- _Listed entries_:
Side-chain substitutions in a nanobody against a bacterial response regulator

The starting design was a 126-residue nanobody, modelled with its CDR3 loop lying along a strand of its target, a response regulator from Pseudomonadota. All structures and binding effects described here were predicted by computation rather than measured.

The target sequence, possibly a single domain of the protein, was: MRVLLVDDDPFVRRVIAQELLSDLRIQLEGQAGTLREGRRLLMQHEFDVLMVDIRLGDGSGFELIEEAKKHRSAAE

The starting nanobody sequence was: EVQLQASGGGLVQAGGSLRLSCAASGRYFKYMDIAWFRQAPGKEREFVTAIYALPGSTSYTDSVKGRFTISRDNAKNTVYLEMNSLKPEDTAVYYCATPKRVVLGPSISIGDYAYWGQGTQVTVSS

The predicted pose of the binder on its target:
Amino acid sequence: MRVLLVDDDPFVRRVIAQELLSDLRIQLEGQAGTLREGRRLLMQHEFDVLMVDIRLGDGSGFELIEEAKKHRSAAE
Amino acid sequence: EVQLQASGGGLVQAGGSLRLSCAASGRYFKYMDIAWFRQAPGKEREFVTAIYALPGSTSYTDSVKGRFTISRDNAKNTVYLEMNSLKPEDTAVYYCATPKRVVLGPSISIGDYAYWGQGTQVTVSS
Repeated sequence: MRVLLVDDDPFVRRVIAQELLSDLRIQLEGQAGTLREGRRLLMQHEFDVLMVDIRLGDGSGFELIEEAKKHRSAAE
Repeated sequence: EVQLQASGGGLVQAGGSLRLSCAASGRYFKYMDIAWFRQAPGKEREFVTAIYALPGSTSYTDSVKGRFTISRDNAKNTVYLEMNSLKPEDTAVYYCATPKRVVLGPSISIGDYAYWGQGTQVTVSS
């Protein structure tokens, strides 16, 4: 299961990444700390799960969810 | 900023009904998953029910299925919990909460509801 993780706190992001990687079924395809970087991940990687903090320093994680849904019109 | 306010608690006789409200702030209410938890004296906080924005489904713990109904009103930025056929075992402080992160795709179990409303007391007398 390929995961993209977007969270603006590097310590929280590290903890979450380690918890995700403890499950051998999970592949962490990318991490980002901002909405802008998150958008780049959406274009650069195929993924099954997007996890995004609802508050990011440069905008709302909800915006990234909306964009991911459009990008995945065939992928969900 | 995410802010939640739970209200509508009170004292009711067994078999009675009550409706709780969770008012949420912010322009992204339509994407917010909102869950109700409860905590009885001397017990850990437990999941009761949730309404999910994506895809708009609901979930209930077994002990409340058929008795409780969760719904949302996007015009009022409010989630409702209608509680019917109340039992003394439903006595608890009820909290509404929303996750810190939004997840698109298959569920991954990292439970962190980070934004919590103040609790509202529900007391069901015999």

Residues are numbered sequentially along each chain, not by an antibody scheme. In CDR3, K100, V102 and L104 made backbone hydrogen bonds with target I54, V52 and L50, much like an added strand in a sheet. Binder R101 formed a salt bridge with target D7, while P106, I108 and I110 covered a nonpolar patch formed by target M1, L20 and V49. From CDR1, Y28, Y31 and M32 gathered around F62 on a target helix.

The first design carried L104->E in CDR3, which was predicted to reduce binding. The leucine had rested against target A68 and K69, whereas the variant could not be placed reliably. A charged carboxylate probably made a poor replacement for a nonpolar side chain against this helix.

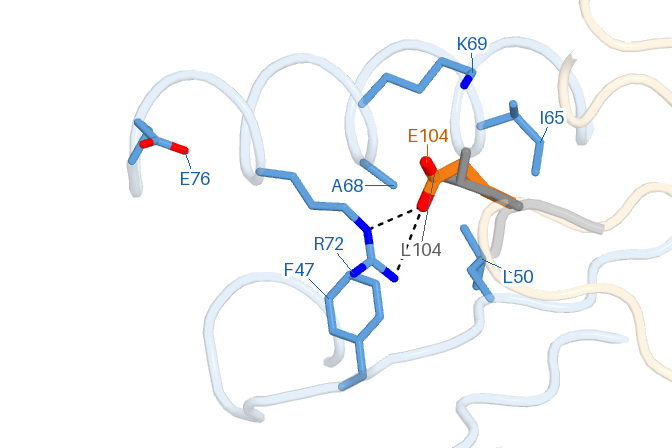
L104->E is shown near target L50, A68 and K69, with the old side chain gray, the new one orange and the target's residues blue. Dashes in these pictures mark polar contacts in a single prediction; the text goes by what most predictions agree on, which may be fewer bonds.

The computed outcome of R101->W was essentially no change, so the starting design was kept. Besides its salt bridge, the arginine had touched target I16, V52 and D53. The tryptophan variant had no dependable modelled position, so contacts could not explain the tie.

- _Task brief_:
Please copy the entries in full. Leave each image out.

- _Answer to this task_:
Side-chain substitutions in a nanobody against a bacterial response regulator

The starting design was a 126-residue nanobody, modelled with its CDR3 loop lying along a strand of its target, a response regulator from Pseudomonadota. All structures and binding effects described here were predicted by computation rather than measured.

The target sequence, possibly a single domain of the protein, was: MRVLLVDDDPFVRRVIAQELLSDLRIQLEGQAGTLREGRRLLMQHEFDVLMVDIRLGDGSGFELIEEAKKHRSAAE

The starting nanobody sequence was: EVQLQASGGGLVQAGGSLRLSCAASGRYFKYMDIAWFRQAPGKEREFVTAIYALPGSTSYTDSVKGRFTISRDNAKNTVYLEMNSLKPEDTAVYYCATPKRVVLGPSISIGDYAYWGQGTQVTVSS

The predicted pose of the binder on its target:
Amino acid sequence: MRVLLVDDDPFVRRVIAQELLSDLRIQLEGQAGTLREGRRLLMQHEFDVLMVDIRLGDGSGFELIEEAKKHRSAAE
Amino acid sequence: EVQLQASGGGLVQAGGSLRLSCAASGRYFKYMDIAWFRQAPGKEREFVTAIYALPGSTSYTDSVKGRFTISRDNAKNTVYLEMNSLKPEDTAVYYCATPKRVVLGPSISIGDYAYWGQGTQVTVSS
Repeated sequence: MRVLLVDDDPFVRRVIAQELLSDLRIQLEGQAGTLREGRRLLMQHEFDVLMVDIRLGDGSGFELIEEAKKHRSAAE
Repeated sequence: EVQLQASGGGLVQAGGSLRLSCAASGRYFKYMDIAWFRQAPGKEREFVTAIYALPGSTSYTDSVKGRFTISRDNAKNTVYLEMNSLKPEDTAVYYCATPKRVVLGPSISIGDYAYWGQGTQVTVSS
């Protein structure tokens, strides 16, 4: 299961990444700390799960969810 | 900023009904998953029910299925919990909460509801 993780706190992001990687079924395809970087991940990687903090320093994680849904019109 | 306010608690006789409200702030209410938890004296906080924005489904713990109904009103930025056929075992402080992160795709179990409303007391007398 390929995961993209977007969270603006590097310590929280590290903890979450380690918890995700403890499950051998999970592949962490990318991490980002901002909405802008998150958008780049959406274009650069195929993924099954997007996890995004609802508050990011440069905008709302909800915006990234909306964009991911459009990008995945065939992928969900 | 995410802010939640739970209200509508009170004292009711067994078999009675009550409706709780969770008012949420912010322009992204339509994407917010909102869950109700409860905590009885001397017990850990437990999941009761949730309404999910994506895809708009609901979930209930077994002990409340058929008795409780969760719904949302996007015009009022409010989630409702209608509680019917109340039992003394439903006595608890009820909290509404929303996750810190939004997840698109298959569920991954990292439970962190980070934004919590103040609790509202529900007391069901015999």

Residues are numbered sequentially along each chain, not by an antibody scheme. In CDR3, K100, V102 and L104 made backbone hydrogen bonds with target I54, V52 and L50, much like an added strand in a sheet. Binder R101 formed a salt bridge with target D7, while P106, I108 and I110 covered a nonpolar patch formed by target M1, L20 and V49. From CDR1, Y28, Y31 and M32 gathered around F62 on a target helix.

The first design carried L104->E in CDR3, which was predicted to reduce binding. The leucine had rested against target A68 and K69, whereas the variant could not be placed reliably. A charged carboxylate probably made a poor replacement for a nonpolar side chain against this helix.

L104->E is shown near target L50, A68 and K69, with the old side chain gray, the new one orange and the target's residues blue. Dashes in these pictures mark polar contacts in a single prediction; the text goes by what most predictions agree on, which may be fewer bonds.

The computed outcome of R101->W was essentially no change, so the starting design was kept. Besides its salt bridge, the arginine had touched target I16, V52 and D53. The tryptophan variant had no dependable modelled position, so contacts could not explain the tie.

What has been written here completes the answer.